_What the task requires_. Output, without alteration, the first line of the entries and each line after it, stopping with the line that contains "structure tokens, strides".

_Stored data_.
____

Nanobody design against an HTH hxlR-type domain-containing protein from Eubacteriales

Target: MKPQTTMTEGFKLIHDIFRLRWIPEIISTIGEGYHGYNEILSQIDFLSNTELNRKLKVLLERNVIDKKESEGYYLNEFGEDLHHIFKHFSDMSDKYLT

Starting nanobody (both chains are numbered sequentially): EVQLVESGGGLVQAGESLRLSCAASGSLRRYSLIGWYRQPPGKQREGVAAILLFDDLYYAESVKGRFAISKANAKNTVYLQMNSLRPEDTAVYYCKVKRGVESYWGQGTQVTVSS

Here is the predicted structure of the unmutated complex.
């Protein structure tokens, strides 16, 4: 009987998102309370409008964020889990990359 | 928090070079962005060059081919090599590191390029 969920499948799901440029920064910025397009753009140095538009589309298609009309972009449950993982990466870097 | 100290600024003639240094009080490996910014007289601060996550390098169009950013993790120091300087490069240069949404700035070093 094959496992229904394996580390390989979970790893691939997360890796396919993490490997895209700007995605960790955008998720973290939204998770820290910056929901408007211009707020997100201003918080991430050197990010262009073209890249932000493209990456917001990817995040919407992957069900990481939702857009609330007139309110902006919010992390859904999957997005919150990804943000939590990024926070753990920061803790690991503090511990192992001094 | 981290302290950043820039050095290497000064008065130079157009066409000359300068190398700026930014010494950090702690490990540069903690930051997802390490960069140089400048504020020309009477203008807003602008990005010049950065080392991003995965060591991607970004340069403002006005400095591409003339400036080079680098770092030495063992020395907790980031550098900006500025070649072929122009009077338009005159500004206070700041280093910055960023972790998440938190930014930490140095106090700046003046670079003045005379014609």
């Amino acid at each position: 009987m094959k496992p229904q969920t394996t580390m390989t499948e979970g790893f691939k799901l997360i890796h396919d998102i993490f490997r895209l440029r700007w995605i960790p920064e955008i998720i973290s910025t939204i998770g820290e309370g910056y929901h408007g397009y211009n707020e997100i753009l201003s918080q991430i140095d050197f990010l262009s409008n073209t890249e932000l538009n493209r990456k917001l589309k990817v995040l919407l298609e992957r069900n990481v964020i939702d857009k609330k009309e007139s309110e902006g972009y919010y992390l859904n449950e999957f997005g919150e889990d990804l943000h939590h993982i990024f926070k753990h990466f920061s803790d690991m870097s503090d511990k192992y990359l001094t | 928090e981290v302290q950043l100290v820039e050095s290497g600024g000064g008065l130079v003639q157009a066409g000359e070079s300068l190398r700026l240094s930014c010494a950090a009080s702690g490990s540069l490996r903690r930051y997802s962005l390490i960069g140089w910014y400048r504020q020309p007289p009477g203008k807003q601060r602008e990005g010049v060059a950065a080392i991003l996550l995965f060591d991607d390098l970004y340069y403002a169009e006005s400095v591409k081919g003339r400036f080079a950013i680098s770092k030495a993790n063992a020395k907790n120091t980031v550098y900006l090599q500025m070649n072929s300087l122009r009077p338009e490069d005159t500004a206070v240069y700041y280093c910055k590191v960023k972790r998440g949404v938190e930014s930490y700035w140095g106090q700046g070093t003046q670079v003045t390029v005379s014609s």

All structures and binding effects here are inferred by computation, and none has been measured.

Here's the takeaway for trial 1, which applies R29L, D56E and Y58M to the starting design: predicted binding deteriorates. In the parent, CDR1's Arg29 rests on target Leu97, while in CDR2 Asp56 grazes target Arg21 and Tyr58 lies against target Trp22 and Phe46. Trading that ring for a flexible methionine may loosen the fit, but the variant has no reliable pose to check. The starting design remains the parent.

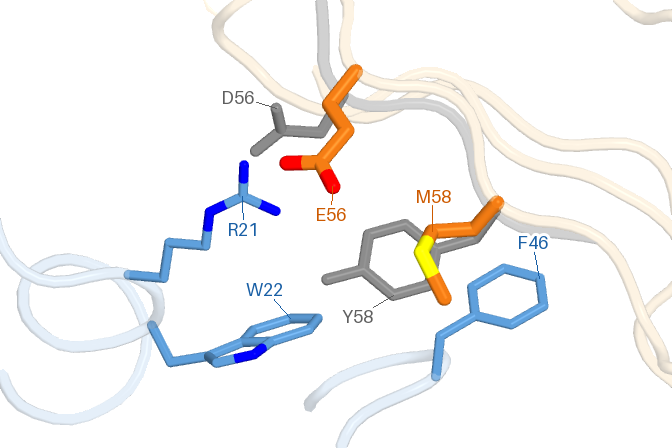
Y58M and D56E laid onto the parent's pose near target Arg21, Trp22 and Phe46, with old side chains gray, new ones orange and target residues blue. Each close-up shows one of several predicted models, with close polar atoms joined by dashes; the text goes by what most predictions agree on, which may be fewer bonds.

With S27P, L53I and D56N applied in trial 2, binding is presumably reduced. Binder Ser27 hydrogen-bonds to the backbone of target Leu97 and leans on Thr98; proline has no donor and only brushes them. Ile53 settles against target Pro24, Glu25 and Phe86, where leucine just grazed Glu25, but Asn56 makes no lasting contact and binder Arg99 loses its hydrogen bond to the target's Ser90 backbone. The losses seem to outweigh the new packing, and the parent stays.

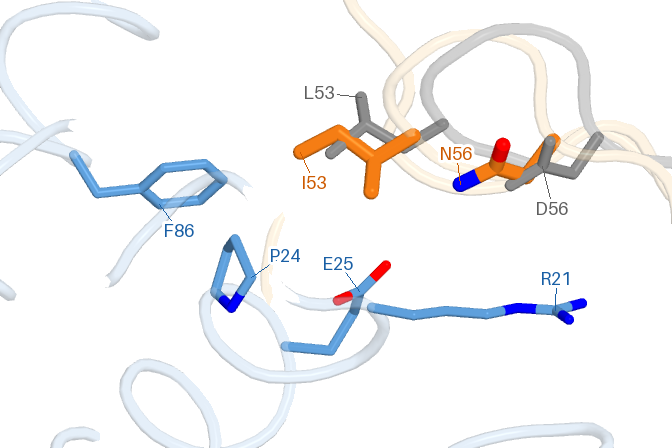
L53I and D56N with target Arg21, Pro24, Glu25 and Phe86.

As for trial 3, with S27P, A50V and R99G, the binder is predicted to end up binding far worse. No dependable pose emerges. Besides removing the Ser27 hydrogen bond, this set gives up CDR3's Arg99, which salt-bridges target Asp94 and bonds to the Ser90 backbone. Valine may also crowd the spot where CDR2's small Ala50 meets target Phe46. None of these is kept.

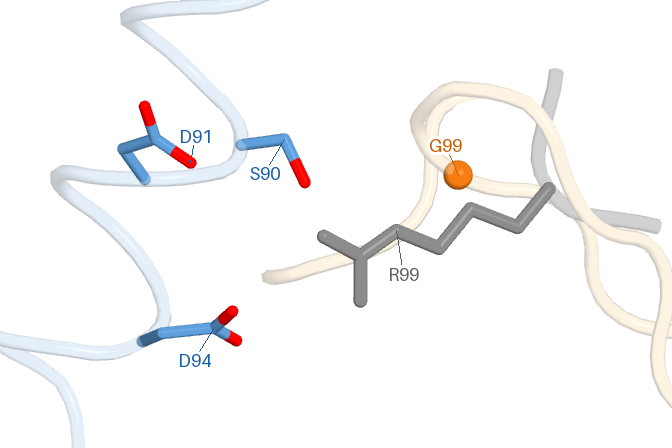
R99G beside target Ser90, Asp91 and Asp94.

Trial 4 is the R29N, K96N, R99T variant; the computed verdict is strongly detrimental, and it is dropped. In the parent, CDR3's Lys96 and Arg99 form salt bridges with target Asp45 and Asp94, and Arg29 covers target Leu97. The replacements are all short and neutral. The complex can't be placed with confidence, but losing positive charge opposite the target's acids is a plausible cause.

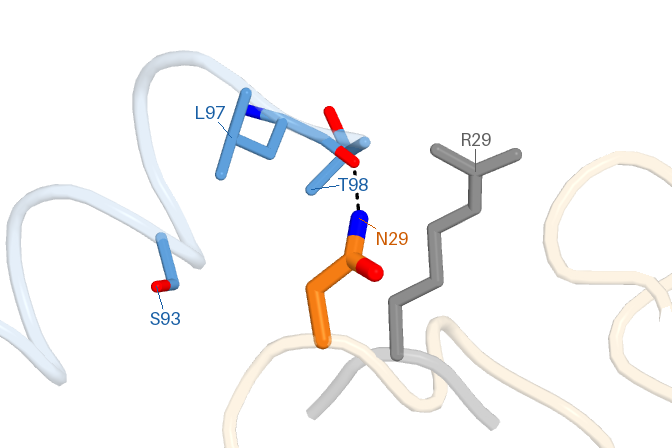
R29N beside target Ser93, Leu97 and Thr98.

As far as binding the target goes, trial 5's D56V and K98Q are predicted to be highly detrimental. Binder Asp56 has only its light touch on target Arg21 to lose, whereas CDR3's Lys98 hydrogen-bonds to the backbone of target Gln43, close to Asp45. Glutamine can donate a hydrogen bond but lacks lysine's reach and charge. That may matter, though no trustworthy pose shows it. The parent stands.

____

_Written solution_.
Nanobody design against an HTH hxlR-type domain-containing protein from Eubacteriales

Target: MKPQTTMTEGFKLIHDIFRLRWIPEIISTIGEGYHGYNEILSQIDFLSNTELNRKLKVLLERNVIDKKESEGYYLNEFGEDLHHIFKHFSDMSDKYLT

Starting nanobody (both chains are numbered sequentially): EVQLVESGGGLVQAGESLRLSCAASGSLRRYSLIGWYRQPPGKQREGVAAILLFDDLYYAESVKGRFAISKANAKNTVYLQMNSLRPEDTAVYYCKVKRGVESYWGQGTQVTVSS

Here is the predicted structure of the unmutated complex.
């Protein structure tokens, strides 16, 4: 009987998102309370409008964020889990990359 | 928090070079962005060059081919090599590191390029 969920499948799901440029920064910025397009753009140095538009589309298609009309972009449950993982990466870097 | 100290600024003639240094009080490996910014007289601060996550390098169009950013993790120091300087490069240069949404700035070093 094959496992229904394996580390390989979970790893691939997360890796396919993490490997895209700007995605960790955008998720973290939204998770820290910056929901408007211009707020997100201003918080991430050197990010262009073209890249932000493209990456917001990817995040919407992957069900990481939702857009609330007139309110902006919010992390859904999957997005919150990804943000939590990024926070753990920061803790690991503090511990192992001094 | 981290302290950043820039050095290497000064008065130079157009066409000359300068190398700026930014010494950090702690490990540069903690930051997802390490960069140089400048504020020309009477203008807003602008990005010049950065080392991003995965060591991607970004340069403002006005400095591409003339400036080079680098770092030495063992020395907790980031550098900006500025070649072929122009009077338009005159500004206070700041280093910055960023972790998440938190930014930490140095106090700046003046670079003045005379014609």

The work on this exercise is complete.